蘇遙原本以為這夫婦二人應當都是英武威嚴之人,打個照麵,卻發覺麵相與脾性皆格外溫厚。
尤其是三嬸,標準的鵝蛋臉,長眉大眼,五官皆端正大方,帶些武將家的英氣乾練,卻又不失親切寬和。
性子也格外爽利。
“我早先便聽說,蘇老板是個頂頂標致的小公子,如今見一麵,我才信了。”
傅三夫人一手挽住蘇遙,喜氣洋洋,“陵兒早前與我們說,我們隻當他個經年不開竅的木頭在做夢,誰料竟是真的。”
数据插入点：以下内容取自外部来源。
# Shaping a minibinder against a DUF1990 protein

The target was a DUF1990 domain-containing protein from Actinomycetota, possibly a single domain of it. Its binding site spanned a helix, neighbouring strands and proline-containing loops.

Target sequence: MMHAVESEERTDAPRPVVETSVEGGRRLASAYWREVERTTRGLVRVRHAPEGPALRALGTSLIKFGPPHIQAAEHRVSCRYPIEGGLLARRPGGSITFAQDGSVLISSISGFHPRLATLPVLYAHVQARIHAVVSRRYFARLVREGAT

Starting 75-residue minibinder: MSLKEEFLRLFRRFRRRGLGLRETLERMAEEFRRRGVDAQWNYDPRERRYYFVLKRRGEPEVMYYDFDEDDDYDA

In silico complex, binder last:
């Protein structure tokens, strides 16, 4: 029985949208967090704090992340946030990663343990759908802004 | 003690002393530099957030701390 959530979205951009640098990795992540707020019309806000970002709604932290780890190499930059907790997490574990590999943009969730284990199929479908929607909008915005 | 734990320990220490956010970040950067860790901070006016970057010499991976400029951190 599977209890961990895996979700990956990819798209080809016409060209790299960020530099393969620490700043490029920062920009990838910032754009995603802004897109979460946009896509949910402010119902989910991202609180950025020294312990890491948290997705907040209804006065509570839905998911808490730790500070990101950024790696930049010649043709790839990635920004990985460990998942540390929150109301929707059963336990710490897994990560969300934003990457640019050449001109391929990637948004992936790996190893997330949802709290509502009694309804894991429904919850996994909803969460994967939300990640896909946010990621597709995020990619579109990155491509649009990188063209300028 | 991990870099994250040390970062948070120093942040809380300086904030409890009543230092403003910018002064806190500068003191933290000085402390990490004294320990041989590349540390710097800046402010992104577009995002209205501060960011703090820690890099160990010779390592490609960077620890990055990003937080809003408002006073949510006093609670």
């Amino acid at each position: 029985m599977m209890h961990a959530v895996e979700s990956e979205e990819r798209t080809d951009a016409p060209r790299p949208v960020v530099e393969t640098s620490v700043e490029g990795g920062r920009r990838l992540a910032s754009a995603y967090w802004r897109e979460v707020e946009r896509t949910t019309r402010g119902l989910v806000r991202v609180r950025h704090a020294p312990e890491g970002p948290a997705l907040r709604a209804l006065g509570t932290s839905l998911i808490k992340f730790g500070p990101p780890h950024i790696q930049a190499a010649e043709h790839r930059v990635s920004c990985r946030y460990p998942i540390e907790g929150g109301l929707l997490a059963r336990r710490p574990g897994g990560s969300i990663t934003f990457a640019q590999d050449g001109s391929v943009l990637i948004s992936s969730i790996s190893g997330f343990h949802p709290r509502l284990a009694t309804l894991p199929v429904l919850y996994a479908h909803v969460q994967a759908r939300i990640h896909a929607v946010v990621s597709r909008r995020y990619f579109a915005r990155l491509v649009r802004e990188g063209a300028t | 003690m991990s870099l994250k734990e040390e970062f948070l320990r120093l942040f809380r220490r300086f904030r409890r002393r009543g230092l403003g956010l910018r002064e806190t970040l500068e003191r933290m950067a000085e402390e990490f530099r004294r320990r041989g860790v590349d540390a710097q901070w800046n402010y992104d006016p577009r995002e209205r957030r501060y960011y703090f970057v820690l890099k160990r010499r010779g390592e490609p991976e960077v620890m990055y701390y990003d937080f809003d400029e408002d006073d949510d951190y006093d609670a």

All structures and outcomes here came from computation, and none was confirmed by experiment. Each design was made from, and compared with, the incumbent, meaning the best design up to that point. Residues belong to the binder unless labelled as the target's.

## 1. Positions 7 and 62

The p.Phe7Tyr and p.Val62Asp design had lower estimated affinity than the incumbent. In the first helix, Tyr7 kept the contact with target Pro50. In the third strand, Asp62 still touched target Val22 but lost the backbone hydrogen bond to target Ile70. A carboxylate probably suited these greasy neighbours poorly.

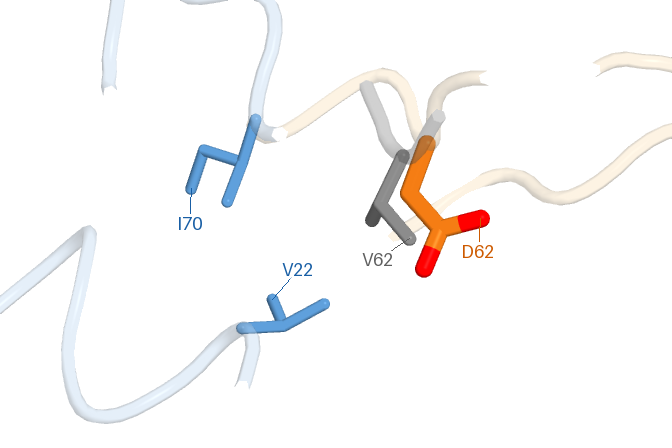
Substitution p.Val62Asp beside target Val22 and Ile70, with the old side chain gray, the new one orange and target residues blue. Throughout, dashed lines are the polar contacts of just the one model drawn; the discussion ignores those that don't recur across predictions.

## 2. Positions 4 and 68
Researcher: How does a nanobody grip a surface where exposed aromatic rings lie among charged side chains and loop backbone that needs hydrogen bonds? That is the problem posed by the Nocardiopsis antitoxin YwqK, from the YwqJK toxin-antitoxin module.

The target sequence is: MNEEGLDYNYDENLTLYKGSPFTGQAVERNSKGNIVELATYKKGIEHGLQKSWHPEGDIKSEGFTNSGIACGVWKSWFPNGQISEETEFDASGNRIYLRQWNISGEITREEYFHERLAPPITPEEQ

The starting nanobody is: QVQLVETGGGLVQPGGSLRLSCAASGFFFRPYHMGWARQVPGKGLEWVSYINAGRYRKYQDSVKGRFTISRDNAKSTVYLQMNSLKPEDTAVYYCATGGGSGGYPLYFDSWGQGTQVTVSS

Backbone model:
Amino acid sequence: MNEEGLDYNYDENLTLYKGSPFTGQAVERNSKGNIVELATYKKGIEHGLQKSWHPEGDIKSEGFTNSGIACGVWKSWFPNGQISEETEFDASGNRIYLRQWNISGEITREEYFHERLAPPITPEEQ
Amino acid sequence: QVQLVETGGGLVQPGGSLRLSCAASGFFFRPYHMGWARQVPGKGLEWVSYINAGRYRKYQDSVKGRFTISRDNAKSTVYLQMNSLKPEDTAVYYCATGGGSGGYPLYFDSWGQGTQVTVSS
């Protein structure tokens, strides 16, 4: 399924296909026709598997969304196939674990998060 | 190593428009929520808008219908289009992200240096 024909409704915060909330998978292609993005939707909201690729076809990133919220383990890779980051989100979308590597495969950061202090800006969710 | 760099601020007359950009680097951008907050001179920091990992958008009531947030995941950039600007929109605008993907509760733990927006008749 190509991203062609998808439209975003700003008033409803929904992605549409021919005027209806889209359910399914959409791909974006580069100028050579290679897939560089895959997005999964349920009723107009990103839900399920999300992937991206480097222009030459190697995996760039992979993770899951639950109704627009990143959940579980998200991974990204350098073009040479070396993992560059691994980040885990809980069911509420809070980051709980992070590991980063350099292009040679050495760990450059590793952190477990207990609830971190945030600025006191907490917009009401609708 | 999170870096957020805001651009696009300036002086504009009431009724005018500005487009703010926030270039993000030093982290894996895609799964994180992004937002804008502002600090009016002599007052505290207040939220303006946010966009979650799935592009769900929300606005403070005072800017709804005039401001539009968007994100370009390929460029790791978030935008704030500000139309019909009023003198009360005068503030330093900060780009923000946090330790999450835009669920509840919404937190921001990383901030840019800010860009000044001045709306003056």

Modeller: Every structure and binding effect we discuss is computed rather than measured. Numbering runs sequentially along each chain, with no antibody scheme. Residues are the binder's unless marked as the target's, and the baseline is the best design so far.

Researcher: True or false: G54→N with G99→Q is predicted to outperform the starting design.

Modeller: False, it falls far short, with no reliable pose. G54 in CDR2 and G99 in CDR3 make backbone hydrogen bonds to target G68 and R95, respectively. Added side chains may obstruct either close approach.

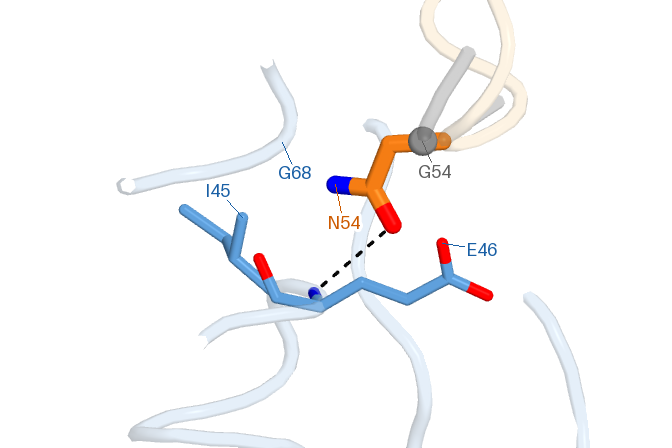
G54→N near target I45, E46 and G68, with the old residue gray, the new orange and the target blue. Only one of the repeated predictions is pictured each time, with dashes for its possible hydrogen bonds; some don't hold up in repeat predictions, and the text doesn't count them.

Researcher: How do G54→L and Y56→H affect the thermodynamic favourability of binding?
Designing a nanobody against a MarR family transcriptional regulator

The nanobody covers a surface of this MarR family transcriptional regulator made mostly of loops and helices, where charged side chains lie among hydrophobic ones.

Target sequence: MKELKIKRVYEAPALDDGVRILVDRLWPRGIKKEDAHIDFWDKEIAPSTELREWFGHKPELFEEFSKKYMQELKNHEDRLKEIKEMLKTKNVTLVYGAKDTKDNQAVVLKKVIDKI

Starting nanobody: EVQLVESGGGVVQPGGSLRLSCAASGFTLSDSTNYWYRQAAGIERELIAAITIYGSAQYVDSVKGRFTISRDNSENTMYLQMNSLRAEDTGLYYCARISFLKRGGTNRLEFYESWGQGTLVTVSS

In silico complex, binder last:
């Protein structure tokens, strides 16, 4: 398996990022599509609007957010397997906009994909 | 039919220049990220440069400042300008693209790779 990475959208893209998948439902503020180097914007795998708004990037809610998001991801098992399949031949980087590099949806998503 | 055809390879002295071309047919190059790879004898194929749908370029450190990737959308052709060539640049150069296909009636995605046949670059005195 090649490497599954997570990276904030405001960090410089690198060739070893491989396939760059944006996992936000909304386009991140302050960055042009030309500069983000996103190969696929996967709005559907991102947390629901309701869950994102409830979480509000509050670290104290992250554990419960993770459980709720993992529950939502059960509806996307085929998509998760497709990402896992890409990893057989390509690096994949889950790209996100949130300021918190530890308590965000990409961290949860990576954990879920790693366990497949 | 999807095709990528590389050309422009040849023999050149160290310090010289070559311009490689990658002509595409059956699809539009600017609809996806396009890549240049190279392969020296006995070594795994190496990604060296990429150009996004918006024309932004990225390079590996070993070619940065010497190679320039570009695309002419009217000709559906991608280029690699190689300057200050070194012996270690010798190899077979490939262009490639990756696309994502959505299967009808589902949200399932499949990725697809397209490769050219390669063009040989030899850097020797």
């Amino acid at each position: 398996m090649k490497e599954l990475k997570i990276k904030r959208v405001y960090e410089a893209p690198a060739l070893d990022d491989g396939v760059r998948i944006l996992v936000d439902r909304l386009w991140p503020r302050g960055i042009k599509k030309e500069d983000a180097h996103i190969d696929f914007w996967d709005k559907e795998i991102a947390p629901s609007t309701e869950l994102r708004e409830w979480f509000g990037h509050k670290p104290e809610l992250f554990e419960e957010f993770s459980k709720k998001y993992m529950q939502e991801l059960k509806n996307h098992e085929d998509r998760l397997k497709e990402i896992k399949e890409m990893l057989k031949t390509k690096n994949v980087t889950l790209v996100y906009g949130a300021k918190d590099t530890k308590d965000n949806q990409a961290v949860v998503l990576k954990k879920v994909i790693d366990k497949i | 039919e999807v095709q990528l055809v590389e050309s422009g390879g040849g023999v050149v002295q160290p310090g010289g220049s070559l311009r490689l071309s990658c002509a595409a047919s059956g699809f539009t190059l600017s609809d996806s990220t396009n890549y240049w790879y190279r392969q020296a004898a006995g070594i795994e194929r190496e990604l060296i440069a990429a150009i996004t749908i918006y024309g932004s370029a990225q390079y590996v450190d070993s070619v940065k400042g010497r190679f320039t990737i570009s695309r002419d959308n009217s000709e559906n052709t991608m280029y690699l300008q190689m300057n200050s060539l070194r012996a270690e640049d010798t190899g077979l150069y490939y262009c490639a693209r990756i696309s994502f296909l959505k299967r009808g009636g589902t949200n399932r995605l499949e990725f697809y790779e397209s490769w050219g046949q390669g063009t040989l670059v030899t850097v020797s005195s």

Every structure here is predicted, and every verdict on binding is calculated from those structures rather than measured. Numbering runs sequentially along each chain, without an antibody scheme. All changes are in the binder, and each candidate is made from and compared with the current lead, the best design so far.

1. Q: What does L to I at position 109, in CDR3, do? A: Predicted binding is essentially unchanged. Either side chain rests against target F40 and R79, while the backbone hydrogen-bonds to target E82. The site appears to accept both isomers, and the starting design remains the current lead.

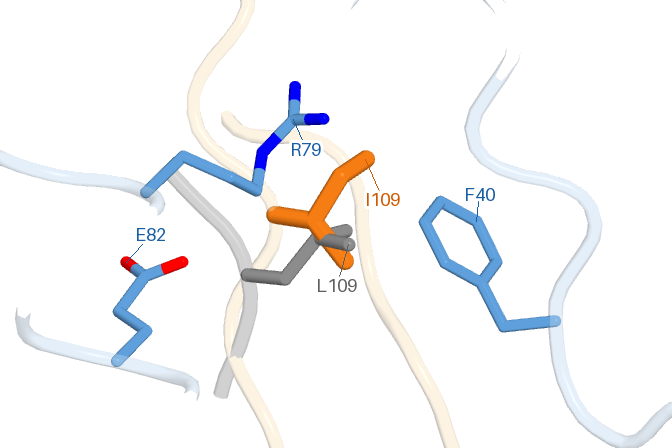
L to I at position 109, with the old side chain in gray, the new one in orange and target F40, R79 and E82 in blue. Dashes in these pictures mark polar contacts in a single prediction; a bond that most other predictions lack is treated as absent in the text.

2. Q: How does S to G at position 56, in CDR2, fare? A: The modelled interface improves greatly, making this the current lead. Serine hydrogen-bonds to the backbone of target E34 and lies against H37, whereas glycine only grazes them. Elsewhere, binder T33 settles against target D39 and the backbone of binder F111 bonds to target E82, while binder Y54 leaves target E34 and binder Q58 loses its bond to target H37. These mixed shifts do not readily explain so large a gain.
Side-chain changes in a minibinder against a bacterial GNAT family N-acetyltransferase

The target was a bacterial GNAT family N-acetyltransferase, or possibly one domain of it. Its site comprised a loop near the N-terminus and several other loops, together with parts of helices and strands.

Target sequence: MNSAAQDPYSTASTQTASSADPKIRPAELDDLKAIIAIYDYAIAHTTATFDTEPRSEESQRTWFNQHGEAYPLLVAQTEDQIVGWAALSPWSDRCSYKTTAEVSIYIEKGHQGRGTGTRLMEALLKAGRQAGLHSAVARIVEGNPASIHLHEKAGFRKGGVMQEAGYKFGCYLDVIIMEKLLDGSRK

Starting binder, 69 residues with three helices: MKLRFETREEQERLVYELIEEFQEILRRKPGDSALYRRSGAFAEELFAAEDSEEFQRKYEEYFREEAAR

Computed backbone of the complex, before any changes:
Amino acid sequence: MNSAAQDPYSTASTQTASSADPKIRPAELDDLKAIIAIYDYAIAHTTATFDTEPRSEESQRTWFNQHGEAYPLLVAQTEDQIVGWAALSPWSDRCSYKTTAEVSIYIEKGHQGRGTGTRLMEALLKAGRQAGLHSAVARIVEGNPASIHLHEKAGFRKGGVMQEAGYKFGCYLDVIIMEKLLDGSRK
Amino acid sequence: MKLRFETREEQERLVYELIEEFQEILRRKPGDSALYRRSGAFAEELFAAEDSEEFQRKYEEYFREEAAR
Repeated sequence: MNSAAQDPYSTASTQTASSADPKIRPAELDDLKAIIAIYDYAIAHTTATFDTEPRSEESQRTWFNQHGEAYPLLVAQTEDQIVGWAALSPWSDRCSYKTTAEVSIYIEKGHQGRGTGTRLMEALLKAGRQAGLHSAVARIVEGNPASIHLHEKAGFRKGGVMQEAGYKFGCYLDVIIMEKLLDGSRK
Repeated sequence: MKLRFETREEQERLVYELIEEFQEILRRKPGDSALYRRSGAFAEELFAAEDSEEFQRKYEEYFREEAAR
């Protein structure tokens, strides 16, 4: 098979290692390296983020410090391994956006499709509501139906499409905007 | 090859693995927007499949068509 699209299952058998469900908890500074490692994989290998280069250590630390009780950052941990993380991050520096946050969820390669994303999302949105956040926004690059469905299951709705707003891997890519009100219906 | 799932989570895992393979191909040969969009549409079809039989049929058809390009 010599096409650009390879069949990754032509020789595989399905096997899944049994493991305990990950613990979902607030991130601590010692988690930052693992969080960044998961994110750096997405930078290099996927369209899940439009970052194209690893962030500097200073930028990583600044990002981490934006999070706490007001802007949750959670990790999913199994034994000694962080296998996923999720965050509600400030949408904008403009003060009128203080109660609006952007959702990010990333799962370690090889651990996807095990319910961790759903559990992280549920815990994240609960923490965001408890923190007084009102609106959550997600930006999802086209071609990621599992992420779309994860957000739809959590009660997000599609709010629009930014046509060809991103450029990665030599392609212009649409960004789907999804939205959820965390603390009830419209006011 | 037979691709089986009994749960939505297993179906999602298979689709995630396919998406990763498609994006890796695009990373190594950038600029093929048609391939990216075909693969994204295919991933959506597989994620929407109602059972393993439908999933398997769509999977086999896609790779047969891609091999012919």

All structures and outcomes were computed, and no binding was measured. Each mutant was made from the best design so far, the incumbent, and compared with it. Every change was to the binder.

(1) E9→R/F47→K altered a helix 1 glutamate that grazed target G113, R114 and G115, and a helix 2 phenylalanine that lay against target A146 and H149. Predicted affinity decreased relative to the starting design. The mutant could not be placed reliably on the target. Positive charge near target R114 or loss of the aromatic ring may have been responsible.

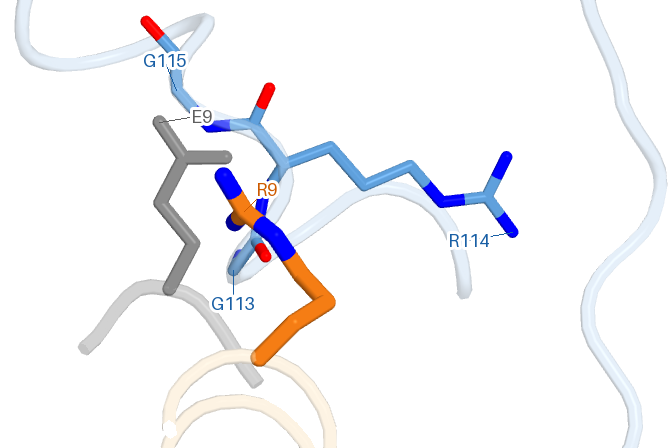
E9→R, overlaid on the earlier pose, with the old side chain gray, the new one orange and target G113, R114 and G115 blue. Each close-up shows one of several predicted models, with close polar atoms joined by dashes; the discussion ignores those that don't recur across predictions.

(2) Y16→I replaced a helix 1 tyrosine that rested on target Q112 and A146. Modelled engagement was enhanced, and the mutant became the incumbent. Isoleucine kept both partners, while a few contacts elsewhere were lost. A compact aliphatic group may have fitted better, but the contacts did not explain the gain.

蘇遙謝過,又略有些不好意思:“原該早些來拜訪三侯爺與夫人的,但一直病著,怕驚擾府上,才沒敢來。”
“你養身子要緊,這都是小事。”
傅三夫人笑笑,“我也是擔心,陵兒這個脾性照顧不好你,又在外頭,膳食藥材都不齊全,還不如來家裡住兩日。”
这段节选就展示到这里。